WHAT YOU ARE ASKED TO DO
Work through the entries below and report how many lines include "loses". The number alone is the answer.
START EXERCISE DATA
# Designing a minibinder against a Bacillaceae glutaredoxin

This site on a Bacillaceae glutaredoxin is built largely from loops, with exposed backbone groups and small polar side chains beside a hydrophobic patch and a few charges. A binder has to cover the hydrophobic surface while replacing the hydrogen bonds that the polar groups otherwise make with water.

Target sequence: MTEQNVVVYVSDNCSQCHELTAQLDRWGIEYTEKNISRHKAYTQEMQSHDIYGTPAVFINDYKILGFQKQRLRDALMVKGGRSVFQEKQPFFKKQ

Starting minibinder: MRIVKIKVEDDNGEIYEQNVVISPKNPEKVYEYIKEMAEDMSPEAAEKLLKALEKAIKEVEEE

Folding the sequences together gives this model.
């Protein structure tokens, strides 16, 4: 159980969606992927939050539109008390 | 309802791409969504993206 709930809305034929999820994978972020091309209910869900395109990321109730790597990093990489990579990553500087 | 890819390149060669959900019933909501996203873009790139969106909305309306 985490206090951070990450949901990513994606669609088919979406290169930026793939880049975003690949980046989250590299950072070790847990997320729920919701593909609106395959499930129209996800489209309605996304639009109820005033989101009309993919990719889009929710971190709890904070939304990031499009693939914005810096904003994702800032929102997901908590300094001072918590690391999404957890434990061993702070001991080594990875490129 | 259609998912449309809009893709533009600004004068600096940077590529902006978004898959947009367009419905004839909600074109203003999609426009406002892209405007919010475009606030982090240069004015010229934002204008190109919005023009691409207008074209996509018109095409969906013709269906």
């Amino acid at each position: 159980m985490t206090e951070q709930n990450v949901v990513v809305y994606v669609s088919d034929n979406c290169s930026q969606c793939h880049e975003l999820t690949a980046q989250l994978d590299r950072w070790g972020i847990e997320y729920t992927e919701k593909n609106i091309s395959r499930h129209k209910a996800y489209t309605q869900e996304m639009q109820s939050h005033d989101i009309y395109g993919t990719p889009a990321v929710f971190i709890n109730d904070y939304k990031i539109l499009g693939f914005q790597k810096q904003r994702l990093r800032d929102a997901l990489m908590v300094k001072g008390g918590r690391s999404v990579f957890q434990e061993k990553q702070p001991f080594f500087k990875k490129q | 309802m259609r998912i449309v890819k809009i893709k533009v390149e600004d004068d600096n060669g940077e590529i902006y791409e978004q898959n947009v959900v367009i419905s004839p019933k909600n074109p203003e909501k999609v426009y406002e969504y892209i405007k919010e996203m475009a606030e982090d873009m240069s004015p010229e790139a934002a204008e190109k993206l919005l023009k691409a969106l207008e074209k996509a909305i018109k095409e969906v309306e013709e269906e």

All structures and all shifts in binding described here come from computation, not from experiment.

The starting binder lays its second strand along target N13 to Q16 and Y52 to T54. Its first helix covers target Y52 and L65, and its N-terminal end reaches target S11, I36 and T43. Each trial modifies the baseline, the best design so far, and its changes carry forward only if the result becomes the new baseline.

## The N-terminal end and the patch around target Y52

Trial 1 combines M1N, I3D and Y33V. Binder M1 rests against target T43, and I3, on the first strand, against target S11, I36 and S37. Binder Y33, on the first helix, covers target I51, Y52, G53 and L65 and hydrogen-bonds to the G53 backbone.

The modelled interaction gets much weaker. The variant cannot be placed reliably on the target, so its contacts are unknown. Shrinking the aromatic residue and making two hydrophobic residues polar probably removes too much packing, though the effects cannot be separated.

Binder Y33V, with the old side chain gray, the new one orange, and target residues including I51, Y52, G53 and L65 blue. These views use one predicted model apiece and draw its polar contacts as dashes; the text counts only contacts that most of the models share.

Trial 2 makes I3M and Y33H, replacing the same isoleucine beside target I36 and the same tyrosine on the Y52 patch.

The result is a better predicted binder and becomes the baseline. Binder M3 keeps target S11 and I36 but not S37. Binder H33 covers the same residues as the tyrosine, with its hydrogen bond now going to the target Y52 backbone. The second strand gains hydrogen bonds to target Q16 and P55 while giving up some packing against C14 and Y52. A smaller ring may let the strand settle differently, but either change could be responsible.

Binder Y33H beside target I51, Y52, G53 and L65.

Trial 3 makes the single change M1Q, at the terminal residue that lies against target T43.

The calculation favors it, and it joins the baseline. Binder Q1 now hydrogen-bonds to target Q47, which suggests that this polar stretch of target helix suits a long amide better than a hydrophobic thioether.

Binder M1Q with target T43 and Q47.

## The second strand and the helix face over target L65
END EXERCISE DATA
START EXERCISE DATA
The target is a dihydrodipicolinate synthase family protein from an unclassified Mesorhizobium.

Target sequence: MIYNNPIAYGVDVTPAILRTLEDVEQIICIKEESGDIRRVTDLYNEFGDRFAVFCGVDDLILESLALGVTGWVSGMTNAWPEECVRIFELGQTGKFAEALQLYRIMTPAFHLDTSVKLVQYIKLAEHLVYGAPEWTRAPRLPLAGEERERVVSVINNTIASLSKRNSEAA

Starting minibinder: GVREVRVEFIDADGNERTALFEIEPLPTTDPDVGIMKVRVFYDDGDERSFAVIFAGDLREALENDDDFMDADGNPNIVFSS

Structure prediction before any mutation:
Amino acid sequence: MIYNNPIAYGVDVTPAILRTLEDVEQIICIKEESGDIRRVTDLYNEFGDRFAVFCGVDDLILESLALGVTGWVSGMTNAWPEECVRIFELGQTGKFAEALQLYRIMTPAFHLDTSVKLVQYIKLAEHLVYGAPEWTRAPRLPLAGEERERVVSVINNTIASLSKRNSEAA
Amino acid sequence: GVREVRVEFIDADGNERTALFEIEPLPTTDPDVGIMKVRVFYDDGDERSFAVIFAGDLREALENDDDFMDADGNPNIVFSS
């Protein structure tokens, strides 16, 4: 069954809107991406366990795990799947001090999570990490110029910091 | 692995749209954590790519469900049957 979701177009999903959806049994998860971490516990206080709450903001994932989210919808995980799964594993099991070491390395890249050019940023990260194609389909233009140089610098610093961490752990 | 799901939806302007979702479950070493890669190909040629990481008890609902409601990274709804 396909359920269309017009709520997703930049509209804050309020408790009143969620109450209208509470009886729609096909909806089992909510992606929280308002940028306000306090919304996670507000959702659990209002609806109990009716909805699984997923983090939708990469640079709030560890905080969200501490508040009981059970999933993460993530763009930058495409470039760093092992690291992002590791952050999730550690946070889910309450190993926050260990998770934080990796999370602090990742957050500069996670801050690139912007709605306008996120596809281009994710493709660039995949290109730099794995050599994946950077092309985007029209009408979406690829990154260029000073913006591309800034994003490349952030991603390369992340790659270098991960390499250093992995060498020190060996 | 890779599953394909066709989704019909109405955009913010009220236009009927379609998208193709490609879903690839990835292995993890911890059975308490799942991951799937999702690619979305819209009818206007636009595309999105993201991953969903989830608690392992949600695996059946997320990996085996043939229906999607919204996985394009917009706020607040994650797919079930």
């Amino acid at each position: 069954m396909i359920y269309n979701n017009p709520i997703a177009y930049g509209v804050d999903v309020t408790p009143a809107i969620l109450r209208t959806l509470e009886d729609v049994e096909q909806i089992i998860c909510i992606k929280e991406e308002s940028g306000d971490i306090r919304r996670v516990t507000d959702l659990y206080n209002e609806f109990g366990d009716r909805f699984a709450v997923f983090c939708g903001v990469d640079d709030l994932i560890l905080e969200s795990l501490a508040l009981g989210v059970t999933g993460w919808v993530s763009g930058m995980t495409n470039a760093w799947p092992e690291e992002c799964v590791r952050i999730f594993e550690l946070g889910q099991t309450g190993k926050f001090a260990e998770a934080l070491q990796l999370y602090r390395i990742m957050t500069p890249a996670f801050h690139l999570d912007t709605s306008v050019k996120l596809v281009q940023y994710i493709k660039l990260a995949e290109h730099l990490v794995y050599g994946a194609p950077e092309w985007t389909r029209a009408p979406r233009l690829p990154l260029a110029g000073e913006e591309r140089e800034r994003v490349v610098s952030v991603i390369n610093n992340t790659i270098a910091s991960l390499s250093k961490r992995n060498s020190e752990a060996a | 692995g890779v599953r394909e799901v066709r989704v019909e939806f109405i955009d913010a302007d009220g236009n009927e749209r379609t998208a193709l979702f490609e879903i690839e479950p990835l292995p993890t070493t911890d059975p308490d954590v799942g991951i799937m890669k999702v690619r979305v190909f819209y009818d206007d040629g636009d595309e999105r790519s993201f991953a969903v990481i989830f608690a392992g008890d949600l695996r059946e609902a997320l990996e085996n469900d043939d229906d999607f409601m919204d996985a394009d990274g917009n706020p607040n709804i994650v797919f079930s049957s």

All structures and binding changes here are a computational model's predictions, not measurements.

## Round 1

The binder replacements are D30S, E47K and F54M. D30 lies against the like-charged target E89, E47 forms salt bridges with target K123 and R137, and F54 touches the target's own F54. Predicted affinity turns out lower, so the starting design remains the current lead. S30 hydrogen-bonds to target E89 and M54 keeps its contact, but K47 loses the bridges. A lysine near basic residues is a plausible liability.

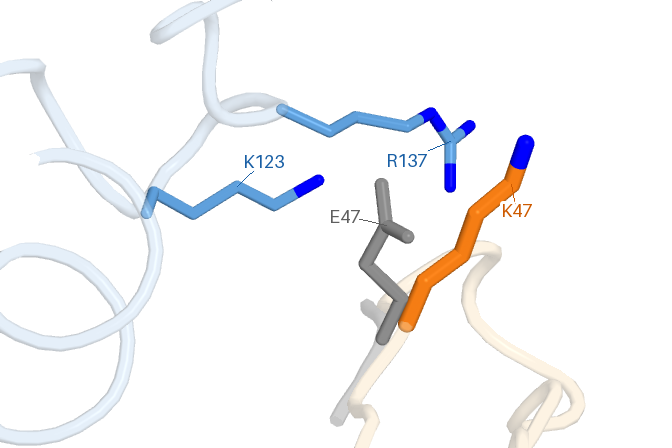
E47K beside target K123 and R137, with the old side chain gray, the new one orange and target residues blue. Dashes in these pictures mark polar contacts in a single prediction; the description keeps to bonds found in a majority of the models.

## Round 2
END EXERCISE DATA
START EXERCISE DATA
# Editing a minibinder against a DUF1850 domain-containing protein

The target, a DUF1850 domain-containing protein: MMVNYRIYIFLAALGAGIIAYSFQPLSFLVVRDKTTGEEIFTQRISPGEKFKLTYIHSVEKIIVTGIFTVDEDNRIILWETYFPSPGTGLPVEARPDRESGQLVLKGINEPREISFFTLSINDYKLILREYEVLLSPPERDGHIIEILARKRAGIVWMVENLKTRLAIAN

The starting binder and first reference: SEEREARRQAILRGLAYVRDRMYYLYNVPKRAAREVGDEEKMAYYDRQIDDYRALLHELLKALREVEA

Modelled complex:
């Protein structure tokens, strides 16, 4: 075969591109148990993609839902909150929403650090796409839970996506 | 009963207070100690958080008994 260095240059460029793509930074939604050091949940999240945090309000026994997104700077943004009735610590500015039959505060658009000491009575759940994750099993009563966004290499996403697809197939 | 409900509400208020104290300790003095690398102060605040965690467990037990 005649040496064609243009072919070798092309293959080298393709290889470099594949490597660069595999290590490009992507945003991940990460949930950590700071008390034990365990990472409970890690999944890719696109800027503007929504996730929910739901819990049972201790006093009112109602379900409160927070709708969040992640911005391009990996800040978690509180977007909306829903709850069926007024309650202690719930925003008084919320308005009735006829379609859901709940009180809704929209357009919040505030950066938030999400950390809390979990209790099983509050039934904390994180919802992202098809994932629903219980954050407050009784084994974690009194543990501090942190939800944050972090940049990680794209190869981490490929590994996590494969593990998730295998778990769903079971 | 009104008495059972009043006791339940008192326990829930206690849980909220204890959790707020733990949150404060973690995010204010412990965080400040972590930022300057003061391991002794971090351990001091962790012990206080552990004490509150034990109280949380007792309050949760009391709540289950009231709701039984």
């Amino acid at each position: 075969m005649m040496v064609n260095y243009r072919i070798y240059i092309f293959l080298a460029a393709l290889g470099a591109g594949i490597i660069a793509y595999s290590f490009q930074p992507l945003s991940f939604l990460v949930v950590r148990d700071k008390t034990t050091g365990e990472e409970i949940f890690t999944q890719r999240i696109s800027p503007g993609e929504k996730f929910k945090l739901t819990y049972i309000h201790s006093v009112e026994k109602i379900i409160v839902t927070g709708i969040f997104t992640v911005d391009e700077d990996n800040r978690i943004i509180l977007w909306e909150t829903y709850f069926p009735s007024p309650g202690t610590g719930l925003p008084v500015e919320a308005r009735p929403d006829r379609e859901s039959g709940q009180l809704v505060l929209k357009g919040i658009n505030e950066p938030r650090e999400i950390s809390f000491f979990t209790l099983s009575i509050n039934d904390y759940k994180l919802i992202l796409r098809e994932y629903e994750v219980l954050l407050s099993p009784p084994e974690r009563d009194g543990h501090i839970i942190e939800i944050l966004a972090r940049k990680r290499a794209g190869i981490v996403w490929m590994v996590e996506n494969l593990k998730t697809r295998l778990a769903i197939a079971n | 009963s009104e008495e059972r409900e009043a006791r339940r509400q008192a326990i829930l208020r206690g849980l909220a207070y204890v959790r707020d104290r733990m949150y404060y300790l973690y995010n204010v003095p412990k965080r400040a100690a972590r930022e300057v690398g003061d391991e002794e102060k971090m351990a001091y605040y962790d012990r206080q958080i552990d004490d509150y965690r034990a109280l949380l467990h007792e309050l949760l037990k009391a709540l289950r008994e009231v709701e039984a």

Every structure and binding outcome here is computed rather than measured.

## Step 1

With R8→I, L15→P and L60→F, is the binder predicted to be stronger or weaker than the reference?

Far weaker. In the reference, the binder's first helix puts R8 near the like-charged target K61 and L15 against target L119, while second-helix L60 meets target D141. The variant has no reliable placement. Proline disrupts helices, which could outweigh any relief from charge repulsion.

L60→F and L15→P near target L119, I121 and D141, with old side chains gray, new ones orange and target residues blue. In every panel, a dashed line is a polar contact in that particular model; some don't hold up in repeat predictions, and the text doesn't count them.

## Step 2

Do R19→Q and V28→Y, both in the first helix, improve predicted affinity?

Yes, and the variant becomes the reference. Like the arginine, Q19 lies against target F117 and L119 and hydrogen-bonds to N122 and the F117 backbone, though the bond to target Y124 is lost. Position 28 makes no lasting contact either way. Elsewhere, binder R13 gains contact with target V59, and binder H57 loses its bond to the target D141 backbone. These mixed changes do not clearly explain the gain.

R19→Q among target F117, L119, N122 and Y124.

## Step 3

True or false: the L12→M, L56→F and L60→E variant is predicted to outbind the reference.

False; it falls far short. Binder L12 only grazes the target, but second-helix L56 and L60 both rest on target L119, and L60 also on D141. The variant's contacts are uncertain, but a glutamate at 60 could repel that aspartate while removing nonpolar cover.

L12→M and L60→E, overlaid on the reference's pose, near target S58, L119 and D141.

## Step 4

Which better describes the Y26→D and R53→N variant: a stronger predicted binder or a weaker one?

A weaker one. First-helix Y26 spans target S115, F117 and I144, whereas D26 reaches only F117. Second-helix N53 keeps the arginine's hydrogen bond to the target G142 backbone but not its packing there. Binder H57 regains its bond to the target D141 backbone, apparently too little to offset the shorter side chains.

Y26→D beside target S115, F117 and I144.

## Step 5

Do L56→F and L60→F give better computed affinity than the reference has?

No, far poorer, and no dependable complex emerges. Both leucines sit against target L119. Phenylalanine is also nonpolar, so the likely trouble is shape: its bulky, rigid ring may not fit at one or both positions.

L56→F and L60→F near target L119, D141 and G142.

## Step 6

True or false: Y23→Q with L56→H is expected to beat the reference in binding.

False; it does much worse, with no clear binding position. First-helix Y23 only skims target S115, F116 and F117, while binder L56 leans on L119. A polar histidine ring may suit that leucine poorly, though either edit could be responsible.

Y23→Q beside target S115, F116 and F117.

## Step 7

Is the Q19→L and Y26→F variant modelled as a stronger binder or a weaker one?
END EXERCISE DATA
RESPONSE TO THE TASK
2